Hostetler makes exemplary use of images that happen to be in her collection: a pair of prints by Don Donaghy; a haunting Sid Grossman photograph titled Shooting Boy with Mask; a tremendous selection of color and b/w prints from Saul Leiter; Marvin Newman’s oddly calm typology of six pairs of women’s lower legs; and Ted Croner, whose winter street scenes mark him as a latter-day Stieglitz. Without having been able to see the show in Milwaukee, one can still enjoy the exhibition’s thrust and perceive how right the choices seem, on the whole. One forgivably museum-like (i.e. extraneous for publication) aspect of the book is its inclusion of a brief chapter on Action Painting and photography, perhaps motivated by the presence of works by Kline, de Kooning, and Pousette-Dart in Milwaukee’s collection (and by a hoped-for link with baseball impresario Bud Selig, who loaned a second de Kooning).

Street Seen, by Lisa Hostetler. Published by Prestel, 2010.

Street Seen, by Lisa Hostetler. Published by Prestel, 2010.

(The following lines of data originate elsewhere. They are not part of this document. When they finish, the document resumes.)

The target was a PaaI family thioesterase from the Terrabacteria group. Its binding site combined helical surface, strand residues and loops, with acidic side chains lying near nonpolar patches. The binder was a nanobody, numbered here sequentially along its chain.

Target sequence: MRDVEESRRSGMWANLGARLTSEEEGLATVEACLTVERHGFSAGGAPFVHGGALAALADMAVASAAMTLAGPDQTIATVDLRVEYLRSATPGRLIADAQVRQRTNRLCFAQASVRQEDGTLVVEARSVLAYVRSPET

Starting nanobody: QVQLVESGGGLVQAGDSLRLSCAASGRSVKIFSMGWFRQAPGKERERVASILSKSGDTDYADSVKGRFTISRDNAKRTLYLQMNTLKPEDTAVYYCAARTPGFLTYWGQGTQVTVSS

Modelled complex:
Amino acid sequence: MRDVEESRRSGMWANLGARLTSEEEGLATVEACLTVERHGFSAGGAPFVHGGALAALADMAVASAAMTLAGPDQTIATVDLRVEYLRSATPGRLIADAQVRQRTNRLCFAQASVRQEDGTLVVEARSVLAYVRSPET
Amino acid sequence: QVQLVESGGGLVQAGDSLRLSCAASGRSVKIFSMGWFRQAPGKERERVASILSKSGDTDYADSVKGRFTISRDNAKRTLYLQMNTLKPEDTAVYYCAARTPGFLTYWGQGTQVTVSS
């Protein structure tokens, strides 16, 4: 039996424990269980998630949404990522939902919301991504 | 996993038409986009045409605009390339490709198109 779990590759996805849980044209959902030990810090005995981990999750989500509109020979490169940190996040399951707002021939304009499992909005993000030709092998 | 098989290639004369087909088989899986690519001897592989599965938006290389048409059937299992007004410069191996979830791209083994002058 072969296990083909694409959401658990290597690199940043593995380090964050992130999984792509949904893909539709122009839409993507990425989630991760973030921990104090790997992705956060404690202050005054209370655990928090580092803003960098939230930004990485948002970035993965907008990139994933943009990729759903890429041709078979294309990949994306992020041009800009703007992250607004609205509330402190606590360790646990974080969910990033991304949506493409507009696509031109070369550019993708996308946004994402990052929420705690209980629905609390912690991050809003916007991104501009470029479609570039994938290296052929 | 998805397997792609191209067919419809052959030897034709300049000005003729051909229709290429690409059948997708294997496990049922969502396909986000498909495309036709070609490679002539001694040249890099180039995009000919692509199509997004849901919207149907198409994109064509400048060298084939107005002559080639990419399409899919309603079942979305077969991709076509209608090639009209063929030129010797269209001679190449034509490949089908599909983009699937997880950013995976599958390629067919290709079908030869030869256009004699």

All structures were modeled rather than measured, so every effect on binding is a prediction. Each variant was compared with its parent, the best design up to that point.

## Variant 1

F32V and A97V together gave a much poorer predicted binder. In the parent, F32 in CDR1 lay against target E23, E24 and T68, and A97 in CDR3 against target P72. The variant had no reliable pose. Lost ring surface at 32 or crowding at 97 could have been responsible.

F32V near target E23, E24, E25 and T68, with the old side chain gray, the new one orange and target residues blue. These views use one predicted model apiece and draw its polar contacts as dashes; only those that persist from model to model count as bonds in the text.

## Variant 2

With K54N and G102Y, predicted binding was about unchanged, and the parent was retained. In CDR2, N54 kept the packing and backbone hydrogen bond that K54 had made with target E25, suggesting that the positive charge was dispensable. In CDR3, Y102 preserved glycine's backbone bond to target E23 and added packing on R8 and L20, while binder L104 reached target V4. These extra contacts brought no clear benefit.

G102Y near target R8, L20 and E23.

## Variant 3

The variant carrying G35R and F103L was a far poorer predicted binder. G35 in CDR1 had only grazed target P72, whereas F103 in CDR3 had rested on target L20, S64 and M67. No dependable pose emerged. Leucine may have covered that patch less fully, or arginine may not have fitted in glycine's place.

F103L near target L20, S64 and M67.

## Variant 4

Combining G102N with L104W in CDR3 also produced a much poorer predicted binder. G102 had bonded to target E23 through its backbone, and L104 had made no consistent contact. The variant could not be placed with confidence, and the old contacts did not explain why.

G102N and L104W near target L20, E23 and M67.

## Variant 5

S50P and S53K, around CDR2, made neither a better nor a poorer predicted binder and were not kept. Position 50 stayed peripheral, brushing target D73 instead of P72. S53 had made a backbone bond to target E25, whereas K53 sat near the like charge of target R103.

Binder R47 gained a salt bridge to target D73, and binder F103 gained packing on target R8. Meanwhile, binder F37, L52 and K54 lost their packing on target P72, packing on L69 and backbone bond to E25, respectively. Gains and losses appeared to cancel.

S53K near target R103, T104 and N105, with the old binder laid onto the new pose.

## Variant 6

Street Seen does everyone the favor of expanding the field from New York City to Chicago, London, Paris, and other urban environs. One could be forgiven for thinking, based on most previous studies, that the entire school of street photographers was born, raised, and trained to stay on Manhattan with invisible fences that first shocked and later blinded them if they left the island. The selection of work includes the traumatic Bourke-White images of dead prisoners of war in German concentration camps, published in Life and Vogue in 1945, plus additional iconic combat images from World War II, underscoring photography’s increasing familiarity with the indescribable. The narrative closes at 1959, with the (U.S.) publication of Robert Frank’s The Americans, an apt demarcation. Frank, and his photographic mentor Louis Faurer (the subject of Hostetler’s Princeton Ph.D. dissertation, and very well utilized in
Street Seen), represent the full embodying of a stance that asserted, in Frank’s words, that “it is always the instantaneous reaction to oneself that produces a photograph.” In that way, a photographer’s psyche imprints itself on the image along with developed silver salts.